What you have to do: From the first line below to the last, reproduce the material exactly and leave out the images.
[Start of Attachment]
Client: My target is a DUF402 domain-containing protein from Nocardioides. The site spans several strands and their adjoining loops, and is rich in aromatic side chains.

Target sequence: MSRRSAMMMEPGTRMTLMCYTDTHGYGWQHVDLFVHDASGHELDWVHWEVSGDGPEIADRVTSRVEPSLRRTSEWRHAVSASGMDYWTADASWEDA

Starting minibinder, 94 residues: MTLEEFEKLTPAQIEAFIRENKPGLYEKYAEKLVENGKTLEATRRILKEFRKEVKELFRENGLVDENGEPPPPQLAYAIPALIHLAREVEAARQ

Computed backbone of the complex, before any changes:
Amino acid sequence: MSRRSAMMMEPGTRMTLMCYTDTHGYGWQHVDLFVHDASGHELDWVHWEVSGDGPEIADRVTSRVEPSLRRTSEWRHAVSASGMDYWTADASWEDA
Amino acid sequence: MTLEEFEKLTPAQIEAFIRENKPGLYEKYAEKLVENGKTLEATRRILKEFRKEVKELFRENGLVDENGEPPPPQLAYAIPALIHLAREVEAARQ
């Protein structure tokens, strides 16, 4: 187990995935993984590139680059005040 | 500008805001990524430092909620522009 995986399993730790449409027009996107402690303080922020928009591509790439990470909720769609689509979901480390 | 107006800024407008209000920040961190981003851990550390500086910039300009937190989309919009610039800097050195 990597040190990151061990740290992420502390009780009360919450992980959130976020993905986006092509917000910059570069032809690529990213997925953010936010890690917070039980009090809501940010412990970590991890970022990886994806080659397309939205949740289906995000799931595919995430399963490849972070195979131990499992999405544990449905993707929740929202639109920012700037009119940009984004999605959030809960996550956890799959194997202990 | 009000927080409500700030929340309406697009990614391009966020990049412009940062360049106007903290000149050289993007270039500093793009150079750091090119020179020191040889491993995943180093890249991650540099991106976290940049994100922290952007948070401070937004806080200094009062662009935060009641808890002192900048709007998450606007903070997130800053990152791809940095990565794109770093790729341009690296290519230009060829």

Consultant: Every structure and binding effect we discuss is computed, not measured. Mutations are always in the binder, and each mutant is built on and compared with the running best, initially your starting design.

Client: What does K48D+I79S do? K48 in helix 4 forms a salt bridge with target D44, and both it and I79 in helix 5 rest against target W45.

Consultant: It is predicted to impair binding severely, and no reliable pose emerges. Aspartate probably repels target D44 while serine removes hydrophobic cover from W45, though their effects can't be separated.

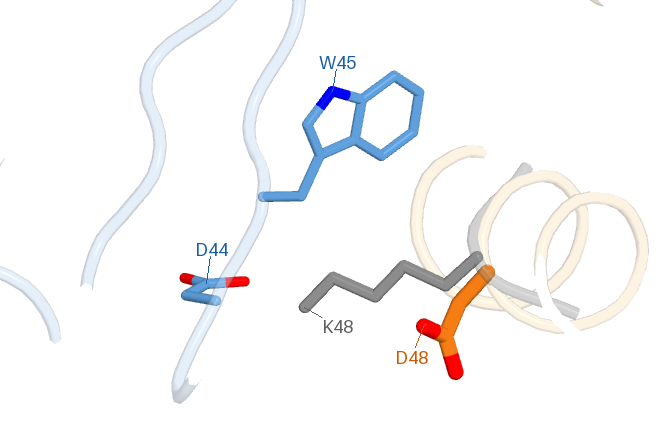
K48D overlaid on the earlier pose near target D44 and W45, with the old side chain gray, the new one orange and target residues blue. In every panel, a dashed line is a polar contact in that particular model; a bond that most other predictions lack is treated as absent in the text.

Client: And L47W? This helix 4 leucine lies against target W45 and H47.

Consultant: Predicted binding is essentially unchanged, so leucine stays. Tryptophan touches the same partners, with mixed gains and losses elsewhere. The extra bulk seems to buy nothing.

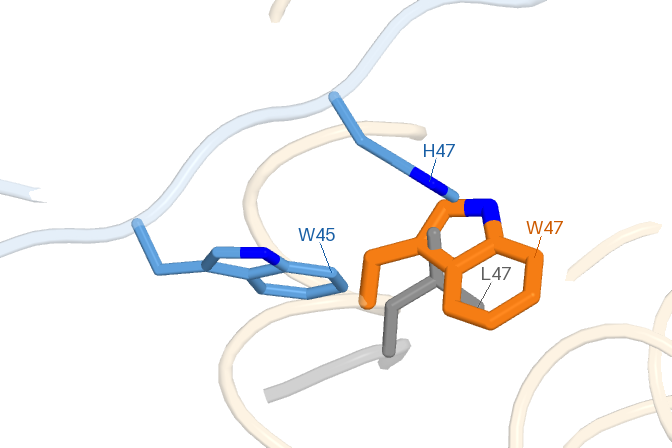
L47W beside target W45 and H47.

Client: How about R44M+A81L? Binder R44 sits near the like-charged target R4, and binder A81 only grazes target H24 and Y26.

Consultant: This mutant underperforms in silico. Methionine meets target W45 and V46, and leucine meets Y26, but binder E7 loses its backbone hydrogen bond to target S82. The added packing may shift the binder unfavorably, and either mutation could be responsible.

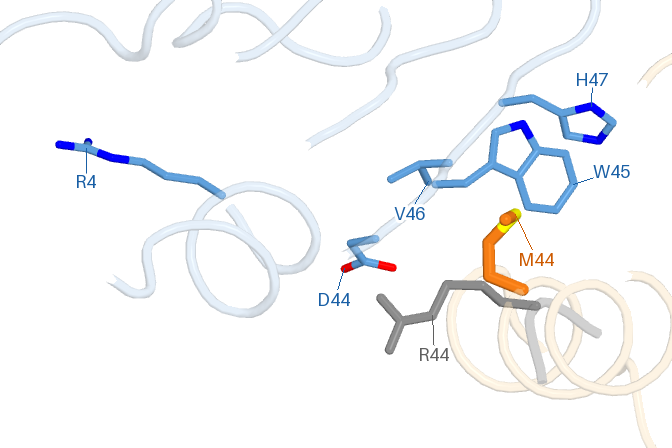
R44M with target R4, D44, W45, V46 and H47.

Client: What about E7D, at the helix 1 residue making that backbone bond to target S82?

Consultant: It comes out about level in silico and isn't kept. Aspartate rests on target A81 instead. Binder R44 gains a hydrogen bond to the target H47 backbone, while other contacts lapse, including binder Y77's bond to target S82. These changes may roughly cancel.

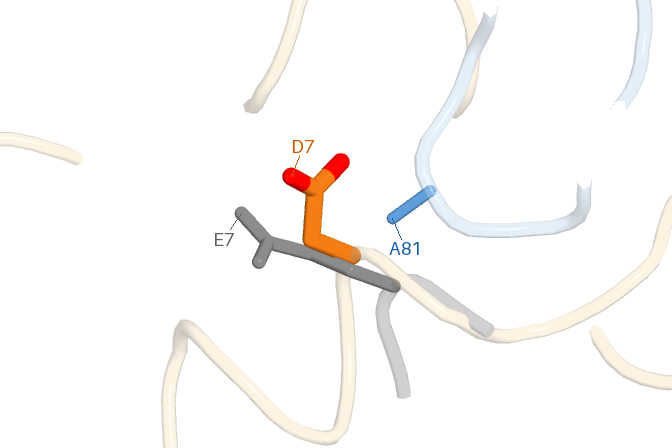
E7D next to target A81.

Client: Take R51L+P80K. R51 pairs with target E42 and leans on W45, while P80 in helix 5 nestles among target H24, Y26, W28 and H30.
[End of Attachment]
Output of the exercise:
Client: My target is a DUF402 domain-containing protein from Nocardioides. The site spans several strands and their adjoining loops, and is rich in aromatic side chains.

Target sequence: MSRRSAMMMEPGTRMTLMCYTDTHGYGWQHVDLFVHDASGHELDWVHWEVSGDGPEIADRVTSRVEPSLRRTSEWRHAVSASGMDYWTADASWEDA

Starting minibinder, 94 residues: MTLEEFEKLTPAQIEAFIRENKPGLYEKYAEKLVENGKTLEATRRILKEFRKEVKELFRENGLVDENGEPPPPQLAYAIPALIHLAREVEAARQ

Computed backbone of the complex, before any changes:
Amino acid sequence: MSRRSAMMMEPGTRMTLMCYTDTHGYGWQHVDLFVHDASGHELDWVHWEVSGDGPEIADRVTSRVEPSLRRTSEWRHAVSASGMDYWTADASWEDA
Amino acid sequence: MTLEEFEKLTPAQIEAFIRENKPGLYEKYAEKLVENGKTLEATRRILKEFRKEVKELFRENGLVDENGEPPPPQLAYAIPALIHLAREVEAARQ
């Protein structure tokens, strides 16, 4: 187990995935993984590139680059005040 | 500008805001990524430092909620522009 995986399993730790449409027009996107402690303080922020928009591509790439990470909720769609689509979901480390 | 107006800024407008209000920040961190981003851990550390500086910039300009937190989309919009610039800097050195 990597040190990151061990740290992420502390009780009360919450992980959130976020993905986006092509917000910059570069032809690529990213997925953010936010890690917070039980009090809501940010412990970590991890970022990886994806080659397309939205949740289906995000799931595919995430399963490849972070195979131990499992999405544990449905993707929740929202639109920012700037009119940009984004999605959030809960996550956890799959194997202990 | 009000927080409500700030929340309406697009990614391009966020990049412009940062360049106007903290000149050289993007270039500093793009150079750091090119020179020191040889491993995943180093890249991650540099991106976290940049994100922290952007948070401070937004806080200094009062662009935060009641808890002192900048709007998450606007903070997130800053990152791809940095990565794109770093790729341009690296290519230009060829």

Consultant: Every structure and binding effect we discuss is computed, not measured. Mutations are always in the binder, and each mutant is built on and compared with the running best, initially your starting design.

Client: What does K48D+I79S do? K48 in helix 4 forms a salt bridge with target D44, and both it and I79 in helix 5 rest against target W45.

Consultant: It is predicted to impair binding severely, and no reliable pose emerges. Aspartate probably repels target D44 while serine removes hydrophobic cover from W45, though their effects can't be separated.

K48D overlaid on the earlier pose near target D44 and W45, with the old side chain gray, the new one orange and target residues blue. In every panel, a dashed line is a polar contact in that particular model; a bond that most other predictions lack is treated as absent in the text.

Client: And L47W? This helix 4 leucine lies against target W45 and H47.

Consultant: Predicted binding is essentially unchanged, so leucine stays. Tryptophan touches the same partners, with mixed gains and losses elsewhere. The extra bulk seems to buy nothing.

L47W beside target W45 and H47.

Client: How about R44M+A81L? Binder R44 sits near the like-charged target R4, and binder A81 only grazes target H24 and Y26.

Consultant: This mutant underperforms in silico. Methionine meets target W45 and V46, and leucine meets Y26, but binder E7 loses its backbone hydrogen bond to target S82. The added packing may shift the binder unfavorably, and either mutation could be responsible.

R44M with target R4, D44, W45, V46 and H47.

Client: What about E7D, at the helix 1 residue making that backbone bond to target S82?

Consultant: It comes out about level in silico and isn't kept. Aspartate rests on target A81 instead. Binder R44 gains a hydrogen bond to the target H47 backbone, while other contacts lapse, including binder Y77's bond to target S82. These changes may roughly cancel.

E7D next to target A81.

Client: Take R51L+P80K. R51 pairs with target E42 and leans on W45, while P80 in helix 5 nestles among target H24, Y26, W28 and H30.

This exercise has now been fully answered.